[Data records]

============

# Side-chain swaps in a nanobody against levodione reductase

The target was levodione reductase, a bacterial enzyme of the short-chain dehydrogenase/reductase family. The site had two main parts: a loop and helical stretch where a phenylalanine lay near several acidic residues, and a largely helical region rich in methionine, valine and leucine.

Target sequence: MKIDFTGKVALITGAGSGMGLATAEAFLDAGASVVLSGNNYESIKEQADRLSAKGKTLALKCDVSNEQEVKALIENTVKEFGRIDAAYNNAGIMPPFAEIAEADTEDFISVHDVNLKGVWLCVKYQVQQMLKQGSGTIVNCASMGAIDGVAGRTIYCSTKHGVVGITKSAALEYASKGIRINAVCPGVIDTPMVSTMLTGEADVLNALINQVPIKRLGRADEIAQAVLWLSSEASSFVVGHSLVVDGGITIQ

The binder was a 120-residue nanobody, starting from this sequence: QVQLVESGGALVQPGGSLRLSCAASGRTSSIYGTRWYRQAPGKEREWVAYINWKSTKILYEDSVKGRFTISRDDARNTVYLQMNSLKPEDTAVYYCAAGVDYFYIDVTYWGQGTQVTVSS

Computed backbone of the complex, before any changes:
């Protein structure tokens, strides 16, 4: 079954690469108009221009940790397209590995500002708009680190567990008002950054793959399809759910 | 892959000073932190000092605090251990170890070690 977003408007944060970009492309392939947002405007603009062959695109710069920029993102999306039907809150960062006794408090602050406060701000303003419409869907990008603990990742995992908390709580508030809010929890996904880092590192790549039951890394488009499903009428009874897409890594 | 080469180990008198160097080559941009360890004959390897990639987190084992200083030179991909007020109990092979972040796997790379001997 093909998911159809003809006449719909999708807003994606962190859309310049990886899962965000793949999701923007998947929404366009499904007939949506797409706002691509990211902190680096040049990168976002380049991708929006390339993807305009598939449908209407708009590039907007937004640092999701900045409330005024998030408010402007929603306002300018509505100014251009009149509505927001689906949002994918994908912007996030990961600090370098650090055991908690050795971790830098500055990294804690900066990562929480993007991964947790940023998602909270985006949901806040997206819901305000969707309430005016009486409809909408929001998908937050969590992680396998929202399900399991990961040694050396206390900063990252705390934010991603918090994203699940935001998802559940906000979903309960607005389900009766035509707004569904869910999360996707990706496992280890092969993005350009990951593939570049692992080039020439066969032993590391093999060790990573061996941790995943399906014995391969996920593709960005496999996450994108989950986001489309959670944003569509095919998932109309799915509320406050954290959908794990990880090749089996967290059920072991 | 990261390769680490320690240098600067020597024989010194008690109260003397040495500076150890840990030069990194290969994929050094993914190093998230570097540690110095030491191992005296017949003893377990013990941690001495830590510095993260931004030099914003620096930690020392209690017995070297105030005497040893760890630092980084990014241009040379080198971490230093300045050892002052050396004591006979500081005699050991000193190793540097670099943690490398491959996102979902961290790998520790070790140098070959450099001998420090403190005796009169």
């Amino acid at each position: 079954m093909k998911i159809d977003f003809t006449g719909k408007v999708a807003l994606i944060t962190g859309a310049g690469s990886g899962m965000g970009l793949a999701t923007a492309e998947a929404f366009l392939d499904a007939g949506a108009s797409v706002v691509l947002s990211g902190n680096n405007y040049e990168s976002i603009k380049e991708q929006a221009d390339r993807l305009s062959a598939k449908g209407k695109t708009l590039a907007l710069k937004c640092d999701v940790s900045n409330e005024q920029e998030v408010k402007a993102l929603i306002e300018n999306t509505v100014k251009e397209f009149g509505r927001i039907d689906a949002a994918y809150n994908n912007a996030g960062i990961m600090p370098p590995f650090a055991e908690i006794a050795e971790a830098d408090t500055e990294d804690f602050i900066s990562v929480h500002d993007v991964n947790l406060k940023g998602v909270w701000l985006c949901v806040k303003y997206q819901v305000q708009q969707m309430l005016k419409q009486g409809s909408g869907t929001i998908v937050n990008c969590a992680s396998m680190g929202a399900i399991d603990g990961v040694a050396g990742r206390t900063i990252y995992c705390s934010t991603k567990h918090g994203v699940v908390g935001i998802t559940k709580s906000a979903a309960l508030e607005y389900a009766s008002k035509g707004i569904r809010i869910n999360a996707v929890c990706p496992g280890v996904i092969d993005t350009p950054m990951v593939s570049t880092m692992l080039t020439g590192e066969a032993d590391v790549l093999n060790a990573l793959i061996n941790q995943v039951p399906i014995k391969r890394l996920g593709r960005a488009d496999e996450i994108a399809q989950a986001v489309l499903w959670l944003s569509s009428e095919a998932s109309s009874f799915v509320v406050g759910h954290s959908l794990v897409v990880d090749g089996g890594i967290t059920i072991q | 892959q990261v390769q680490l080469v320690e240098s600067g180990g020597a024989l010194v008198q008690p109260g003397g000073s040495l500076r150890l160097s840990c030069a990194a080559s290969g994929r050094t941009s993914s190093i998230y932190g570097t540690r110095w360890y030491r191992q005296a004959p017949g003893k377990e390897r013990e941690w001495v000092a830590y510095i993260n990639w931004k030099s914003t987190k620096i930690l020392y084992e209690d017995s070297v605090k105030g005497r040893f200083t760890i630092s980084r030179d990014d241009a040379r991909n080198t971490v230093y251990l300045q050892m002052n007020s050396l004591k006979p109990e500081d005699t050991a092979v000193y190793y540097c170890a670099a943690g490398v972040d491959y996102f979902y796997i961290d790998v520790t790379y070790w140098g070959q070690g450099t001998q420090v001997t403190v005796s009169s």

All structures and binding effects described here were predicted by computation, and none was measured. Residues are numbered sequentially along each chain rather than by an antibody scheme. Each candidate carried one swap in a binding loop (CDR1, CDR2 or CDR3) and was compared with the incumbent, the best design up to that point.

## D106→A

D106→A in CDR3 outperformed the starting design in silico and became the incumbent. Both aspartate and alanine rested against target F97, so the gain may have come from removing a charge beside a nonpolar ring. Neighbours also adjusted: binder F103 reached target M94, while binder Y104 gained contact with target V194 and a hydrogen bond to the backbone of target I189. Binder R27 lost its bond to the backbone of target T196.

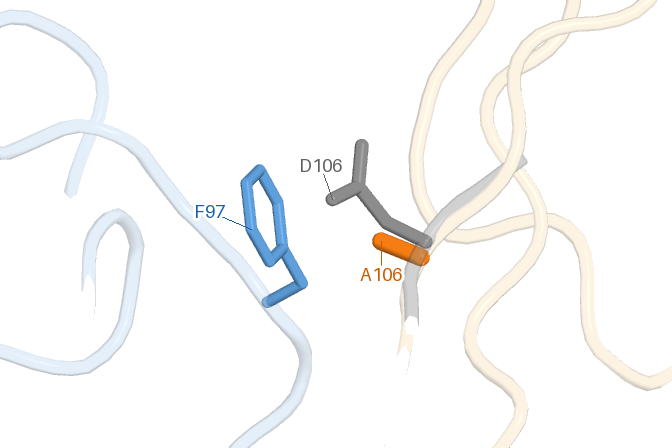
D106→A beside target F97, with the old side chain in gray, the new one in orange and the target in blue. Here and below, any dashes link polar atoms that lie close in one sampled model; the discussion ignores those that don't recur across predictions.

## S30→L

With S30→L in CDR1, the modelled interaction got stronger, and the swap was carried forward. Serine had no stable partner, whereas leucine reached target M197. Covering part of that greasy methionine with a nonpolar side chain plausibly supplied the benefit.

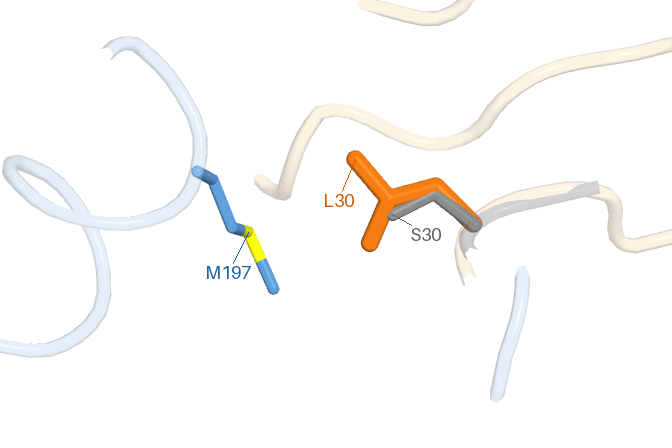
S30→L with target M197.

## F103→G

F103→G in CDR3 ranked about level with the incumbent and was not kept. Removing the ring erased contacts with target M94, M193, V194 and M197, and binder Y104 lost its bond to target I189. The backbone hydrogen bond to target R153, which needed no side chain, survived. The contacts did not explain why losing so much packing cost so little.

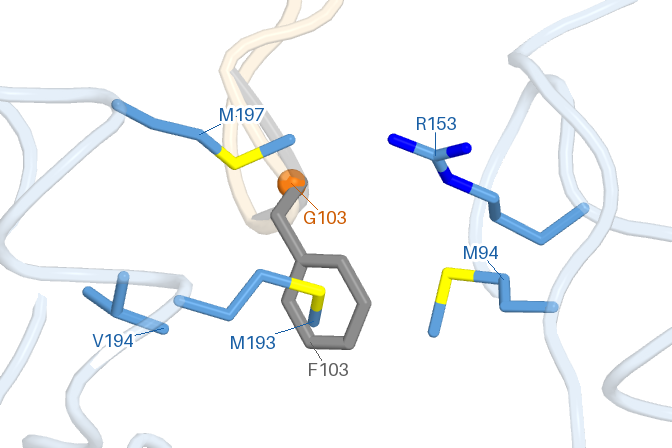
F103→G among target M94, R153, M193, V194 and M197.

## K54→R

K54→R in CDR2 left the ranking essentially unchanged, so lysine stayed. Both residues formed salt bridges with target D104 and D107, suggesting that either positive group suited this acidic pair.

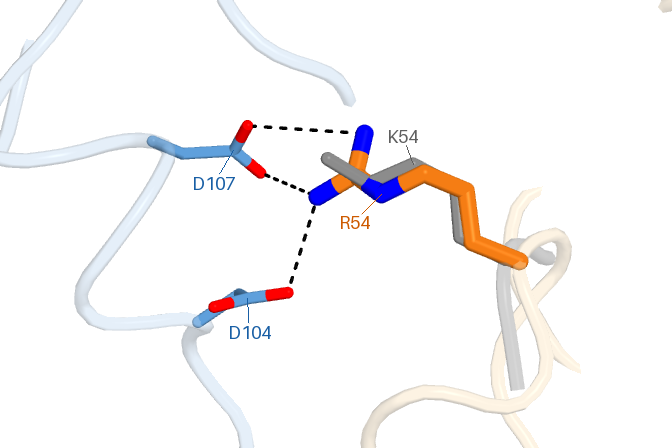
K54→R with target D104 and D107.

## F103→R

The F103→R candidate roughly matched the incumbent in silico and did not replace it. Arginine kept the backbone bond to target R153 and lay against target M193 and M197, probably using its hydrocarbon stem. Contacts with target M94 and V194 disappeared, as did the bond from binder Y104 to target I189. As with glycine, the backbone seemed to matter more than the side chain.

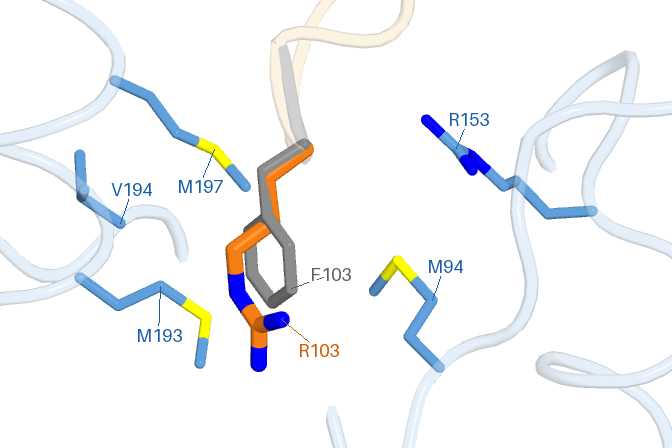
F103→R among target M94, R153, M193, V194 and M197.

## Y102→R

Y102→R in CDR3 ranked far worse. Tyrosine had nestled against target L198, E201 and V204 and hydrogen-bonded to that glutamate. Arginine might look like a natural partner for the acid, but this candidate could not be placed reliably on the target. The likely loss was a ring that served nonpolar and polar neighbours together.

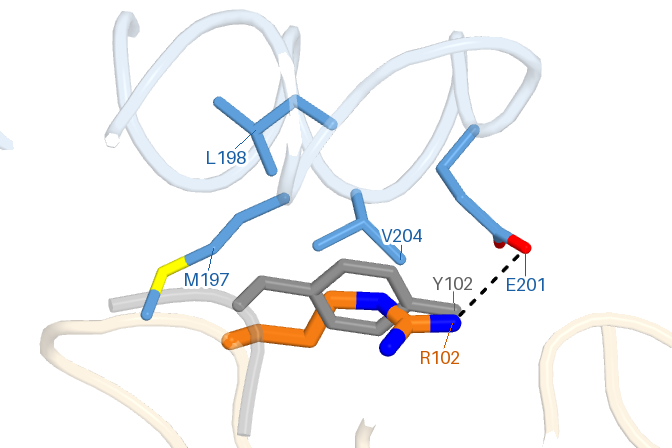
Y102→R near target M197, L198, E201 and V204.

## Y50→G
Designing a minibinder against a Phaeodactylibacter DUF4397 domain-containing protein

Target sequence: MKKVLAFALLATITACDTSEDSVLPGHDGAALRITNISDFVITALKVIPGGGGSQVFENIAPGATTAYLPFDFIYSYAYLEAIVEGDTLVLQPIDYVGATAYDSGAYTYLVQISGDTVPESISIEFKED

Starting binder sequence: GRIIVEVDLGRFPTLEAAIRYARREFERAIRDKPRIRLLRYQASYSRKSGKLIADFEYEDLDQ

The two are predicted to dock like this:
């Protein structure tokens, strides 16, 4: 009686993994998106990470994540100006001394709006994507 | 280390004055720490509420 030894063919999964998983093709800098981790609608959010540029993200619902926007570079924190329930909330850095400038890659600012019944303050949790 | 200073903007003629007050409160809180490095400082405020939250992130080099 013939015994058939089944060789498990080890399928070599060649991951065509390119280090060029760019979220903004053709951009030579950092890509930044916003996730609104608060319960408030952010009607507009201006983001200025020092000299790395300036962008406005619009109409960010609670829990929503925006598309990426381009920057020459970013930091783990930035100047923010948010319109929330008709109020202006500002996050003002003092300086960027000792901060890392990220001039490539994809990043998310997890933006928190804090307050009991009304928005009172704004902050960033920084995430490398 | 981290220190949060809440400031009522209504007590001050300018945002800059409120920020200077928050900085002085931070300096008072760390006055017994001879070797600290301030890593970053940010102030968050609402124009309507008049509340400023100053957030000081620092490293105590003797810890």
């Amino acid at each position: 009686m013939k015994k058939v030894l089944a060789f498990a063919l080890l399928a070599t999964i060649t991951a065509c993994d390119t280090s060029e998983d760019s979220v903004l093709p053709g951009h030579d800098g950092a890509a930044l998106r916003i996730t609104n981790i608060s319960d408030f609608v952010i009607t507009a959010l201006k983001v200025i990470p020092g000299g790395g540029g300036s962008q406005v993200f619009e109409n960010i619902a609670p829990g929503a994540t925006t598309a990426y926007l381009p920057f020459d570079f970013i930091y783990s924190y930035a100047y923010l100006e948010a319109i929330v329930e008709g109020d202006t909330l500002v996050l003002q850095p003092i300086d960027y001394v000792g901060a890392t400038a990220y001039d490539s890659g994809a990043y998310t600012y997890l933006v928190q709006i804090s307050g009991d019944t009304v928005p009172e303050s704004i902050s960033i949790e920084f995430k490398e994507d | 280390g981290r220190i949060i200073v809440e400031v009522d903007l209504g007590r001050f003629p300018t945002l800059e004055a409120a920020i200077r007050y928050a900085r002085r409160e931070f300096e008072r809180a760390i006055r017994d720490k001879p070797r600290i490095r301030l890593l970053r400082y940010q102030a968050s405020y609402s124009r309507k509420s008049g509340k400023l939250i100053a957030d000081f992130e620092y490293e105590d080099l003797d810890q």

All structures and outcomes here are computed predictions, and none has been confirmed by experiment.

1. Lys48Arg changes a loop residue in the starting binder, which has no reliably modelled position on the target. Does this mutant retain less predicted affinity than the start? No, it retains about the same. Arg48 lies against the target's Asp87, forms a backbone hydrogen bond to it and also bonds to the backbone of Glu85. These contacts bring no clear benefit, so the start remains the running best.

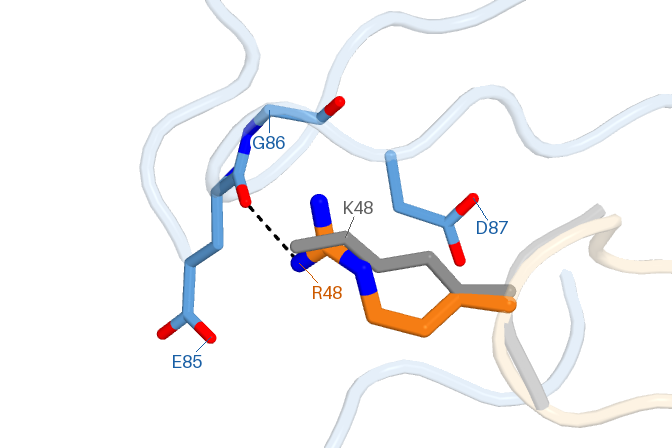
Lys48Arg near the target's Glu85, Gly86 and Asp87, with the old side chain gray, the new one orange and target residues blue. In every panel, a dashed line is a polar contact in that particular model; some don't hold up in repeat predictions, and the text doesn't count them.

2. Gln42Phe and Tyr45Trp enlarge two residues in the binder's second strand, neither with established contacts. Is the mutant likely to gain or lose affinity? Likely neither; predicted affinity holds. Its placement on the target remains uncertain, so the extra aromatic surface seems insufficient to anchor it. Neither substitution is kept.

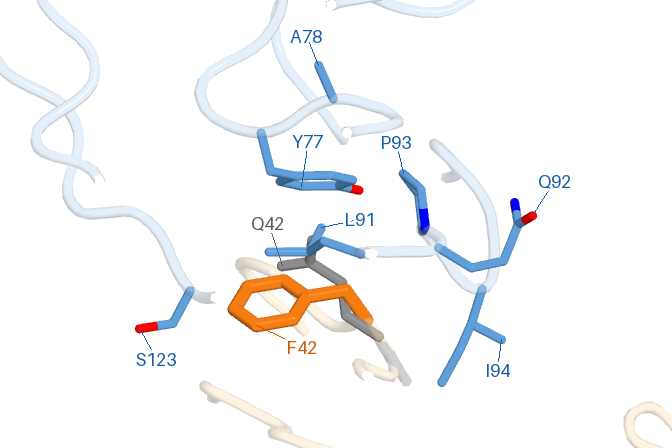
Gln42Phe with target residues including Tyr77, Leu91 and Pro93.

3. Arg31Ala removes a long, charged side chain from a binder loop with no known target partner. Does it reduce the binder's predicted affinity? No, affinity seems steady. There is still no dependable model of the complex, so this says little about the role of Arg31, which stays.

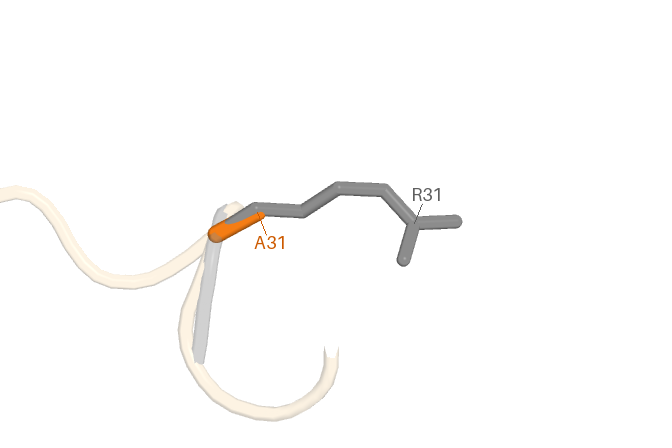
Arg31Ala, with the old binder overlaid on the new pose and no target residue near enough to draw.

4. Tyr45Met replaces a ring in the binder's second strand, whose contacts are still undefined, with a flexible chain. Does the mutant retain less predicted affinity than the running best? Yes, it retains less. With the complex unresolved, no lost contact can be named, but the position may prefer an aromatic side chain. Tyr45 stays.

============

▶ [Task details]: Copy down every line of the entries containing the word "structures".

▶ [Exercise result]:
All structures and binding effects described here were predicted by computation, and none was measured. Residues are numbered sequentially along each chain rather than by an antibody scheme. Each candidate carried one swap in a binding loop (CDR1, CDR2 or CDR3) and was compared with the incumbent, the best design up to that point.
All structures and outcomes here are computed predictions, and none has been confirmed by experiment.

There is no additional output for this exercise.